Hear the sharp voice of Stephen Hunter, critic and chronicler of cinema, whose words strike not with malice but with the precision of a craftsman’s chisel: “The director of ‘Independence Day,’ ‘Godzilla,’ and ‘The Patriot’ has certain attributes, all of which are given full vent in ‘The Day After Tomorrow.’ He's crude, stupid, slick, cornball, predictable, laughable, relentless, trivial and, the sum of all these, ridiculous. He's never made a movie you could believe and he still hasn't.” In these lines, scathing and unflinching, Hunter does not merely mock — he warns. He speaks to the hollowness of spectacle without soul, of creation without conviction, of art that seeks to dazzle but forgets to mean. For the ancient truth remains: that art without truth is noise, and story without belief is an illusion destined to vanish like smoke.
In the old world, poets and sculptors understood that to create was to bear witness to the divine. A statue of marble, if shaped without spirit, was a corpse; a song sung without truth was but an echo in the void. So too, in the modern age, the storyteller of the screen must serve not only the eye, but the heart. When Hunter speaks of crudeness, slickness, and triviality, he condemns not merely poor taste, but the surrender of art to machinery — the victory of spectacle over sincerity. He looks upon the films of Roland Emmerich, and sees a craftsman who builds towers of destruction, yet forgets to build belief. The images may roar, but the soul is silent.

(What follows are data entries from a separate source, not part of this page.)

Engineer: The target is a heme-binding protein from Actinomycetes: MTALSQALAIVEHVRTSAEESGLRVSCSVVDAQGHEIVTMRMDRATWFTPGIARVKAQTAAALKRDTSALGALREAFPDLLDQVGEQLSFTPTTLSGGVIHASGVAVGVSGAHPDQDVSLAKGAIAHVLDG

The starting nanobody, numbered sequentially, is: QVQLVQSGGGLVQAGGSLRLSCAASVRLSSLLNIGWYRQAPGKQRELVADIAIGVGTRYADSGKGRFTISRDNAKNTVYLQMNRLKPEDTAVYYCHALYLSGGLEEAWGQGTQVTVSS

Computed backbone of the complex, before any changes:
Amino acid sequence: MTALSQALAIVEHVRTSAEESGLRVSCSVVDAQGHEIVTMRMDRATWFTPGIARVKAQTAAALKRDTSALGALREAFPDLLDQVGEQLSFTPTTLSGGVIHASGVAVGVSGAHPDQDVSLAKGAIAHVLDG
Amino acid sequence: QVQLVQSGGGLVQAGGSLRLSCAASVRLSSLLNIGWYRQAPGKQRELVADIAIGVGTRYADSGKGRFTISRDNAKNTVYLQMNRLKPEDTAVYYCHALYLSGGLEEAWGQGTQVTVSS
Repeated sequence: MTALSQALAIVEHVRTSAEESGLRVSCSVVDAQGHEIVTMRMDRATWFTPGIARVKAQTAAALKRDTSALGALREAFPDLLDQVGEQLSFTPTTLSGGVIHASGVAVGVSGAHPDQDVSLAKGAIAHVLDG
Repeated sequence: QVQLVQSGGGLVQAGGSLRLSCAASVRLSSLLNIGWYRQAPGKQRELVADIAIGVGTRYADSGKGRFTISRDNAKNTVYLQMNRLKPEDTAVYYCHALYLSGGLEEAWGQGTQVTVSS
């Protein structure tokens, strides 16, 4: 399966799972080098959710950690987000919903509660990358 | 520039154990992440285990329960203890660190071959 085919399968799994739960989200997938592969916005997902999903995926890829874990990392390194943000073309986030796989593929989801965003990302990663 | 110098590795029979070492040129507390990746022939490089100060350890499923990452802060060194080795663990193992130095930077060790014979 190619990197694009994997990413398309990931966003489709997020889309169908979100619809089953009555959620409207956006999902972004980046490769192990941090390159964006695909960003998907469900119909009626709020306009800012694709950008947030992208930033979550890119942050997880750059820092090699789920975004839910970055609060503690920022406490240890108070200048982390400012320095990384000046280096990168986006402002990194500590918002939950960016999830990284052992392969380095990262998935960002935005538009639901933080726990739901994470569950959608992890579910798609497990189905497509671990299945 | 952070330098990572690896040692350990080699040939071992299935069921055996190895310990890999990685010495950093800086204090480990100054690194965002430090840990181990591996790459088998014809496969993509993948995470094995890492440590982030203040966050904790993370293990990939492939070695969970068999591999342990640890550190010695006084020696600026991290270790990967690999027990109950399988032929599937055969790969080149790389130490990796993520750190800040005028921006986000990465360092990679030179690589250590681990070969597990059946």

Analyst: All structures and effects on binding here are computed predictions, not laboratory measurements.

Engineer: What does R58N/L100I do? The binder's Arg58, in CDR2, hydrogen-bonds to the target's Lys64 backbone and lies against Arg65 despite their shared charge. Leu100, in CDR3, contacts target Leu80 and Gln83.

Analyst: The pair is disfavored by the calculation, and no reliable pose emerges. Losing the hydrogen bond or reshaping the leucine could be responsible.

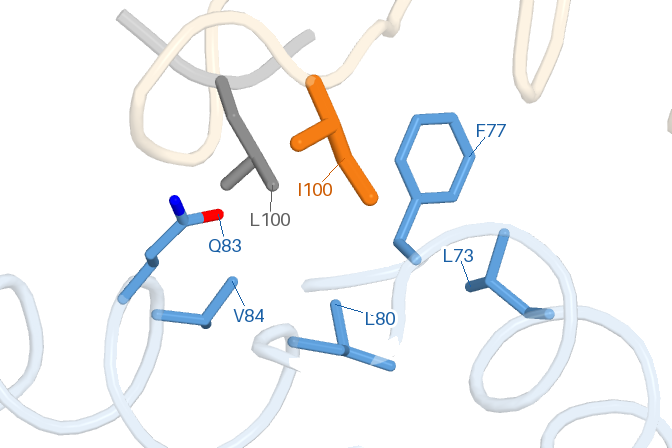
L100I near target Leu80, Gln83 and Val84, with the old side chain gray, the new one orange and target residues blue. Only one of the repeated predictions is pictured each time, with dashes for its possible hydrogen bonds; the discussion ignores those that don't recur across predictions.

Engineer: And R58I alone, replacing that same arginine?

Think of the parable of the Colossus of Rhodes, one of the wonders of the ancient world. It was vast and mighty, a statue that touched the heavens — but within a few decades it fell, broken by the tremors of the earth. It had been made to impress, not to endure. And so too with the art that Hunter decries — colossal in appearance, but fragile in truth. Such works may draw multitudes to marvel, yet leave no trace in memory. For art that endures is not measured by its noise or its size, but by its honesty, by the quiet pulse of humanity within it.
Yet let us not mistake his harshness for cruelty. In his ridicule, Hunter performs the sacred duty of the critic — the guardian of meaning. His anger is not against the artist alone, but against a world that mistakes distraction for beauty. He grieves that cinema, once the mirror of the human condition, has become a carnival of explosions and clichés. In his eyes, the tragedy is not that Emmerich is predictable or cornball, but that he is capable and yet content to be so. The critic’s fire is the fire of a disappointed believer, one who knows what art could be, and mourns what it has become.

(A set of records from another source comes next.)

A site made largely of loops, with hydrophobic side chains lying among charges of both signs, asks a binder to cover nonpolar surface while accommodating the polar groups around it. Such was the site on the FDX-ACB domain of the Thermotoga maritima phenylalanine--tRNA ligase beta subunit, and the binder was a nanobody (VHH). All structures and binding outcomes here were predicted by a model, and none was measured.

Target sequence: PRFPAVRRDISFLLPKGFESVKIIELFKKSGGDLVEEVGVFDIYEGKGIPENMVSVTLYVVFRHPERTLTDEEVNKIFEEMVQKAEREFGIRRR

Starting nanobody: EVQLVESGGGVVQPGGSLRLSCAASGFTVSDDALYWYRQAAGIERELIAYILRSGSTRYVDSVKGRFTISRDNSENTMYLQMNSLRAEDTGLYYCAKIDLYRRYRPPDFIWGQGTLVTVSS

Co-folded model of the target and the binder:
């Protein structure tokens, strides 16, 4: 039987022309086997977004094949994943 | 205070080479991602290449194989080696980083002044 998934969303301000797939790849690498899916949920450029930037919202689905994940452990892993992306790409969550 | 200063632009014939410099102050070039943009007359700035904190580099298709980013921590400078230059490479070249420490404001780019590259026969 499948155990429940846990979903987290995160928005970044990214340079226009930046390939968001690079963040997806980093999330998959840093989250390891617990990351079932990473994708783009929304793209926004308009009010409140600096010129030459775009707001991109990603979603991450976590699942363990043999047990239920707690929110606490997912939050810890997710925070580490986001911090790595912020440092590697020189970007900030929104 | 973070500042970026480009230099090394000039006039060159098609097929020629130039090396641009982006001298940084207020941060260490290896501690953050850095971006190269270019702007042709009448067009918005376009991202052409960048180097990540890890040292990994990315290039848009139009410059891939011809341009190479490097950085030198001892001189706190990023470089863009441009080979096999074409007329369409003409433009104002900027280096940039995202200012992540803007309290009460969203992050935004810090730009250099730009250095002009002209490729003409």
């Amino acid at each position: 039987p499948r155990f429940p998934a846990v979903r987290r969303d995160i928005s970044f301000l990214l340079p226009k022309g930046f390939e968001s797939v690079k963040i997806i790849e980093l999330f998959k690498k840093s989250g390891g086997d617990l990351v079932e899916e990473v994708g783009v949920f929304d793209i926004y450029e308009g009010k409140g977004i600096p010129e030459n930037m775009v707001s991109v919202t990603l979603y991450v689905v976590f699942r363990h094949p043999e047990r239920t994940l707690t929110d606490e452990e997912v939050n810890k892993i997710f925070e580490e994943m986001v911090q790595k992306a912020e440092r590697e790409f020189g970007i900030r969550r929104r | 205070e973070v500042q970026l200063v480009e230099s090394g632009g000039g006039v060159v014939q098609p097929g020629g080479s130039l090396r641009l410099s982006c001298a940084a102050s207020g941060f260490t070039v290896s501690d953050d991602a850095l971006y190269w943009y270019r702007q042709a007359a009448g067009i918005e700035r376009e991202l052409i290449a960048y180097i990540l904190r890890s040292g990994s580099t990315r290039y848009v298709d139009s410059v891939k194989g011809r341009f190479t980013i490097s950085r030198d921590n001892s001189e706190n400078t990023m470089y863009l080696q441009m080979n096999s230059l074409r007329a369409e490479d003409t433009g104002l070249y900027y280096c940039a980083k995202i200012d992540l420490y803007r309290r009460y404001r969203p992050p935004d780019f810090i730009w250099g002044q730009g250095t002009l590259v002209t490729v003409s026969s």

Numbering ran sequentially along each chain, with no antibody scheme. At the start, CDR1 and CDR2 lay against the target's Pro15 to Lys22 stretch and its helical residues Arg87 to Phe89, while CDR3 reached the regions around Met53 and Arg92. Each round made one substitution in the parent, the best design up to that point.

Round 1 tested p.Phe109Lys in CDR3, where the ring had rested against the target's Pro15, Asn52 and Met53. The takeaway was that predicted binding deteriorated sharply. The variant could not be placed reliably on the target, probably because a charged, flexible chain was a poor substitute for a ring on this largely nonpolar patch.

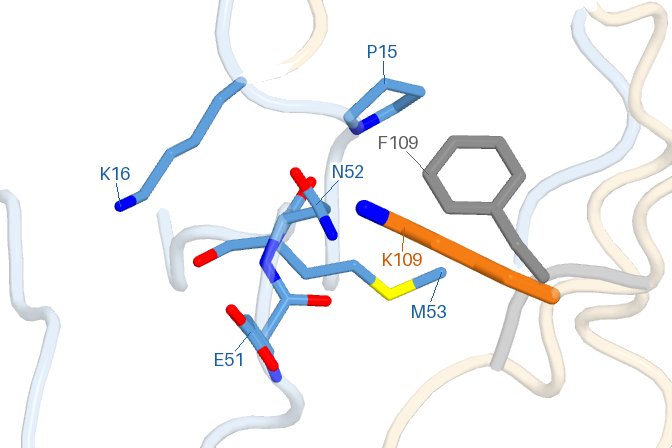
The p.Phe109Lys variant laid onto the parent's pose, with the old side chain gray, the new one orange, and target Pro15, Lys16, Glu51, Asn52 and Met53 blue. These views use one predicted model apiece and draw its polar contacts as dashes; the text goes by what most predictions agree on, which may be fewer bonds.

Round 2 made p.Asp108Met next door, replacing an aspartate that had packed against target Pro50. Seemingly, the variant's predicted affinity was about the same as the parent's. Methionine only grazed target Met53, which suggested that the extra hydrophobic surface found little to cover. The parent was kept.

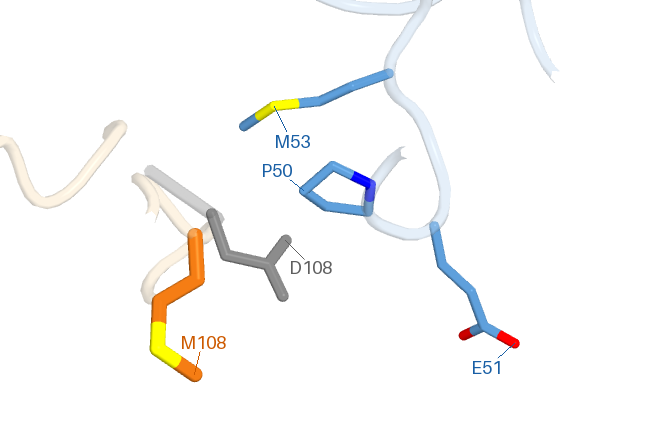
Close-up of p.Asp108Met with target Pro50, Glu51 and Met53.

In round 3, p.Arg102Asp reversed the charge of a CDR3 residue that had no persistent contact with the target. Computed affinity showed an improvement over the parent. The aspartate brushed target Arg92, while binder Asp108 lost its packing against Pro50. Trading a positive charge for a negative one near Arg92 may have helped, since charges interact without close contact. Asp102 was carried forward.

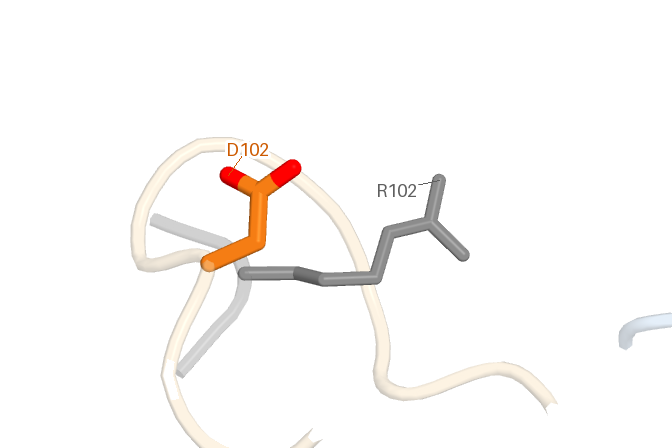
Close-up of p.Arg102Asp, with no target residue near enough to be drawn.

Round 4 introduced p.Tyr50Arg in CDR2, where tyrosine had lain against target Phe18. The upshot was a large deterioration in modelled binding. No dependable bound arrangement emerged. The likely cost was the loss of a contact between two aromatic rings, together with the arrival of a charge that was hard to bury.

Consider the tale of Sophocles, whose plays stirred both gods and mortals. His tragedies were not built on grandeur alone, but on the trembling truth of human frailty. He showed kings brought low by pride, and mortals redeemed through suffering. Centuries later, his words still breathe because they are not mere performance, but reflection. They remind us that the duty of the artist is not to dazzle the eyes, but to awaken the soul. The same is true for any craft — to pursue depth over display, truth over approval, substance over speed.
There is a deeper wisdom hidden in Hunter’s condemnation. He teaches us that even talent, when not disciplined by truth, becomes hollow. To be relentless is not enough, if what one pursues is emptiness. To be slick is not skill, if it hides the absence of sincerity. The artist, like the philosopher, must learn humility before truth — to create not for applause, but for meaning. The ancients called this virtue arete, the excellence that comes when purpose and passion align. Without it, all art, no matter how grand, decays into ridiculousness — impressive, perhaps, but forgotten.

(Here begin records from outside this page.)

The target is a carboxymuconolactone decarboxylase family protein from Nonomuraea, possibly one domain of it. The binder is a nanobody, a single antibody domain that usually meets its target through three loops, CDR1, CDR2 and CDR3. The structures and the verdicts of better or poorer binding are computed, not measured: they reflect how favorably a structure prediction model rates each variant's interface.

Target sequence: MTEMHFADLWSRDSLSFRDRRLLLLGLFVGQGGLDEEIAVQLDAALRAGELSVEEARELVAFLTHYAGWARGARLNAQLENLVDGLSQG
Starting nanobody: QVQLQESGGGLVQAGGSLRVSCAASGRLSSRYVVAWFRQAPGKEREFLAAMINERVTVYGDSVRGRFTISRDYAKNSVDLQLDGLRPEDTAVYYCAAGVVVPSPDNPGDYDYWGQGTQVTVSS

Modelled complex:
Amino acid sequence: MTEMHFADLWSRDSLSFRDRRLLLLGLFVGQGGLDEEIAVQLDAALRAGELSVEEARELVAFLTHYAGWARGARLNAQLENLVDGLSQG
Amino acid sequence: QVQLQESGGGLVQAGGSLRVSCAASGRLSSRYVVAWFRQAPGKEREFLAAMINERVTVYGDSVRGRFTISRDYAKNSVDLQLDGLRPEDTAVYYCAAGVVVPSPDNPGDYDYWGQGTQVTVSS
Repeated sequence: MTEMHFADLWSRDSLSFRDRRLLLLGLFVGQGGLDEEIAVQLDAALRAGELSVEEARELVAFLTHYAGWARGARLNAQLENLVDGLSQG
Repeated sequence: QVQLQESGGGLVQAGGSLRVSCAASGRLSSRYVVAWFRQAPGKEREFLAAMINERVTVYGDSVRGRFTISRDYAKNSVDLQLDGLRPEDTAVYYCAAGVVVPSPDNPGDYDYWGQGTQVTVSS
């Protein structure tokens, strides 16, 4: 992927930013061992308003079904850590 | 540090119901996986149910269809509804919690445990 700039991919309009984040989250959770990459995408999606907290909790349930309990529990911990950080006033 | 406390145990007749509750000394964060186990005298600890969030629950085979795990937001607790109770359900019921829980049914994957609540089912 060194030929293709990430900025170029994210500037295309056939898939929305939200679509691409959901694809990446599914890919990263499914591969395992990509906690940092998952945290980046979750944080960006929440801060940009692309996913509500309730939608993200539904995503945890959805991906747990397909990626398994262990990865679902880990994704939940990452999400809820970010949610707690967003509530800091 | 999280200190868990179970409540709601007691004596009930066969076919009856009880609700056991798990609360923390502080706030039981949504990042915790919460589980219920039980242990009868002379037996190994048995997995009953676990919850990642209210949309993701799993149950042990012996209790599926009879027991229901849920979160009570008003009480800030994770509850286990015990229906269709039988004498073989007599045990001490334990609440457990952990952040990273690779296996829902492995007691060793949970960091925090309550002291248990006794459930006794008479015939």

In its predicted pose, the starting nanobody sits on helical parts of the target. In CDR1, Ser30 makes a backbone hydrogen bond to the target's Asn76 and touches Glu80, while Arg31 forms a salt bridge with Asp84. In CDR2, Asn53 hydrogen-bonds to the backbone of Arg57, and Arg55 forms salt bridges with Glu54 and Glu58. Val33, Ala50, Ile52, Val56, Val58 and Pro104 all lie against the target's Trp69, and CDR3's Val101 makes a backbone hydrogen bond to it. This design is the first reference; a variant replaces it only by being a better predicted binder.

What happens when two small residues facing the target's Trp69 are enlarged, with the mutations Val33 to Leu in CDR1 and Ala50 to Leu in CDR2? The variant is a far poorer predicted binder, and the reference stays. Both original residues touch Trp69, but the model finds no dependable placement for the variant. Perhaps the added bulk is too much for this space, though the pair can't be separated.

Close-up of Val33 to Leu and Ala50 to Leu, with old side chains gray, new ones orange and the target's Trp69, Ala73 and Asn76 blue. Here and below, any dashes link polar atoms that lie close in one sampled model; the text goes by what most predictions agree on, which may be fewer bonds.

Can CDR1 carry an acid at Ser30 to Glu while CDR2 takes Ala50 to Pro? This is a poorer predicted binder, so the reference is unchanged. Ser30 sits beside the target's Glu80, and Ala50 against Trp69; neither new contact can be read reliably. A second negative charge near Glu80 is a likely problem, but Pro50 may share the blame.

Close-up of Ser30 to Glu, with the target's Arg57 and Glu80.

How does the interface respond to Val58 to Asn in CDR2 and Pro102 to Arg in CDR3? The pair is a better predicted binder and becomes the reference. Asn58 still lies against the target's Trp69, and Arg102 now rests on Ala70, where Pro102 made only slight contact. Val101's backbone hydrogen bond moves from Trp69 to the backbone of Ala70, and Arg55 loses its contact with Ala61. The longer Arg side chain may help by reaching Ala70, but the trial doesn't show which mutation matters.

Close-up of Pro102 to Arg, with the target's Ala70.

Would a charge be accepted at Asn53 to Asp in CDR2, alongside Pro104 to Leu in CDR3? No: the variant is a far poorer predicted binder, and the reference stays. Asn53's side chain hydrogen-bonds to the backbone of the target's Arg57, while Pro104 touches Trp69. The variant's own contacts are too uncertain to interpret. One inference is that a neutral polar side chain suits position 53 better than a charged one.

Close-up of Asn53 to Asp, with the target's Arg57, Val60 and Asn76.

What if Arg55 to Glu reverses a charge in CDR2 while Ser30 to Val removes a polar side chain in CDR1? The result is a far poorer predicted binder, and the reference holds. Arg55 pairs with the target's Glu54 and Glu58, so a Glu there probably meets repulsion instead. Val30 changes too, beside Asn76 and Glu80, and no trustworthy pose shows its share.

So, my listener, take this as your inheritance: in all your labors, seek not to impress, but to believe. Let your work, whatever form it takes, spring from conviction, not from vanity. If you build, let it be strong in meaning; if you write, let it be honest in heart. Remember always that truth is the foundation of art, and belief its crown. The critic’s harsh words, though wrapped in fire, carry this eternal lesson — that to create without sincerity is to betray both oneself and one’s audience.
And thus, as the echo of Stephen Hunter’s judgment fades, it leaves behind not scorn but challenge: Do not be content to dazzle the world with sound and fury. Build something that endures. Speak something that matters. For the measure of art — and of life — is not in how loudly it moves the senses, but in how deeply it stirs the soul.